Seems corn, grain, and rice production has reached it limits with no serious increases over the past decade...

A concern is that despite the increase in investment in agricultural R&D and education during this period, the relative rate of yield gain for the major food crops has decreased over time together with evidence of upper yield plateaus in some of the most productive domains.

It also criticizes most other yield projection models which predict compound or exponential production increases over coming years and decades, saying these do not occur in the real world.

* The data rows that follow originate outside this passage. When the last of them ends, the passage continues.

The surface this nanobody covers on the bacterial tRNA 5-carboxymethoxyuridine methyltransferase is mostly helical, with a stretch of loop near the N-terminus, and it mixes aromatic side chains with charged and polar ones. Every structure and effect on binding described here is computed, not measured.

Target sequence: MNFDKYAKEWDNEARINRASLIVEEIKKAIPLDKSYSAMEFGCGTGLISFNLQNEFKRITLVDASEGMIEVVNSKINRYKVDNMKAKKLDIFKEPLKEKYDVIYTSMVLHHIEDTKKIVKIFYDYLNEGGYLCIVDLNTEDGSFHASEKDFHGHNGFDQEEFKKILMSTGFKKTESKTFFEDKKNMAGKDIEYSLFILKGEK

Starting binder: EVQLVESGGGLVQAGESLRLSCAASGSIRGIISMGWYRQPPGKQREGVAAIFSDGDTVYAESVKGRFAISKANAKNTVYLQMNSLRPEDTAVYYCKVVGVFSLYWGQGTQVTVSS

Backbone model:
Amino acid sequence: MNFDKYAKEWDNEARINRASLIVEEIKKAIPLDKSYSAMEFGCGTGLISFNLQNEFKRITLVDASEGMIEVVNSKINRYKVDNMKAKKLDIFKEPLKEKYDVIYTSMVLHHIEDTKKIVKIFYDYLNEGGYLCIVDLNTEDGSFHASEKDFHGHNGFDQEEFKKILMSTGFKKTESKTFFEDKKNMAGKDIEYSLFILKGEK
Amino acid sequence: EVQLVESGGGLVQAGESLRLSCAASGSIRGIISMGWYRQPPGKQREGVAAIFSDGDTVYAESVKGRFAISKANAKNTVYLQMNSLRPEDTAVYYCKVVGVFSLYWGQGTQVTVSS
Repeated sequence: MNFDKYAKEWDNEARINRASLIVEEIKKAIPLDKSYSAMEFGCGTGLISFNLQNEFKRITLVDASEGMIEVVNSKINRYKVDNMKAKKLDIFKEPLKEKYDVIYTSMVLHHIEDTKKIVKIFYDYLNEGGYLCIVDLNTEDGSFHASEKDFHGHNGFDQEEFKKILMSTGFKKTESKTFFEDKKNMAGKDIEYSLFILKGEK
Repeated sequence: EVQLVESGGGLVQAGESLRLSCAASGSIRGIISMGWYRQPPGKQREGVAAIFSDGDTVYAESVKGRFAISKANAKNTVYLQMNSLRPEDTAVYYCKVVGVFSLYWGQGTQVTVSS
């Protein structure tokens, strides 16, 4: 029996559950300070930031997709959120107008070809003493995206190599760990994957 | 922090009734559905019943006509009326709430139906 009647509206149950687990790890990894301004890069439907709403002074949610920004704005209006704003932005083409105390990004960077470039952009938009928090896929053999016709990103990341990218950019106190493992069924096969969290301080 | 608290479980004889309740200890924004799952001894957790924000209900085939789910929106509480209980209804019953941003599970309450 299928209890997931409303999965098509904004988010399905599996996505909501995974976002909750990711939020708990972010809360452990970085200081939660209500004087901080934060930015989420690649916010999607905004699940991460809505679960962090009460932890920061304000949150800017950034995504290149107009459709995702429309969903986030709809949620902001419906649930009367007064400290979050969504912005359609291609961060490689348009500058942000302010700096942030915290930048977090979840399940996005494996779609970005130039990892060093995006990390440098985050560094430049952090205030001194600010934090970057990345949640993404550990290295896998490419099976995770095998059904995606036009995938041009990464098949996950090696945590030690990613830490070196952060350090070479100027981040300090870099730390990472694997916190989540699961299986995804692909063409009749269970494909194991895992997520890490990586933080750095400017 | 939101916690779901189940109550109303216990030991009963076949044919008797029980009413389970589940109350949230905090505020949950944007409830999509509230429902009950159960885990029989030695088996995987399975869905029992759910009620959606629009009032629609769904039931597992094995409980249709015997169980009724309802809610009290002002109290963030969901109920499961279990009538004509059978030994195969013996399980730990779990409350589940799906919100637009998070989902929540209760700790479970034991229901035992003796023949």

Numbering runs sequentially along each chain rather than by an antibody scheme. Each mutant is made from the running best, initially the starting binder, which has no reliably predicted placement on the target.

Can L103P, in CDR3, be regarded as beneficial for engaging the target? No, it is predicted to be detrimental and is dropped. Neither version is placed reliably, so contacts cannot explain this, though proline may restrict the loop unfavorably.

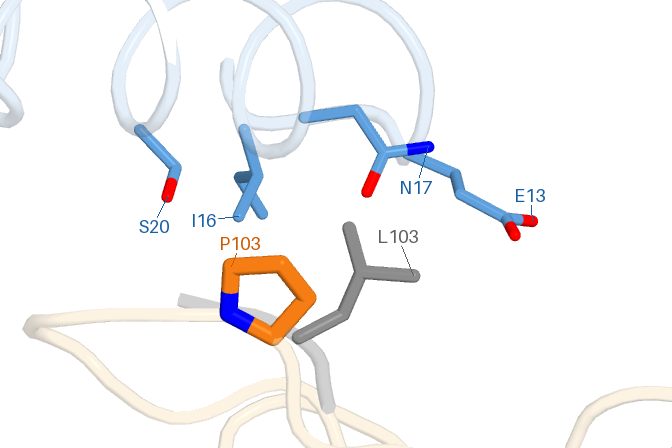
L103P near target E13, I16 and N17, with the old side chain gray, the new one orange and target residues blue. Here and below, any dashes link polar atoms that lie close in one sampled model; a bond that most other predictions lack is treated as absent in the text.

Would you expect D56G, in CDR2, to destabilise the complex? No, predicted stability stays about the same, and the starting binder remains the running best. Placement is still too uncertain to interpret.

And that such growth rates are not feasible over the long term because average farm yields eventually approach a yield potential ceiling determined by biophysical limits on crop growth rates and yield.

And goes on to say that five decades of perpetually increasing crop yields were driven by rapid adoption of technologies that were largely one-time innovations

The new research raises critical questions about the capacity of traditional industrial agricultural methods to sustain global food production for a growing world population.

And according to other links attached to the news release on the study, food production will need to increase by about 60% by 2050 to meet demand and also suggests that from another report that agro ecology based on sustainable, small-scale, organic methods could potentially double food production in entire regions facing persistent hunger, over five to 10 years.

Read more here

Dramatic decline in industrial agriculture could herald 叢eak food | The Raw Story

You know, we always get these academic reports.
Remember the theory of peak oil from the 70s? We were supposed to be out of fossil fuels by now. And where are we? 2013 was the biggest production year EVER in the US.
Remember Carl Sagan in the 90s saying we would all starve to death due to lack of food. Has that happended? I'm still eating!
There are those that will say I've got my head in the sand.... I think as long as mankind has a brain and the entrepreneurial spirit to see a need and come up with a solution, we will be just fine.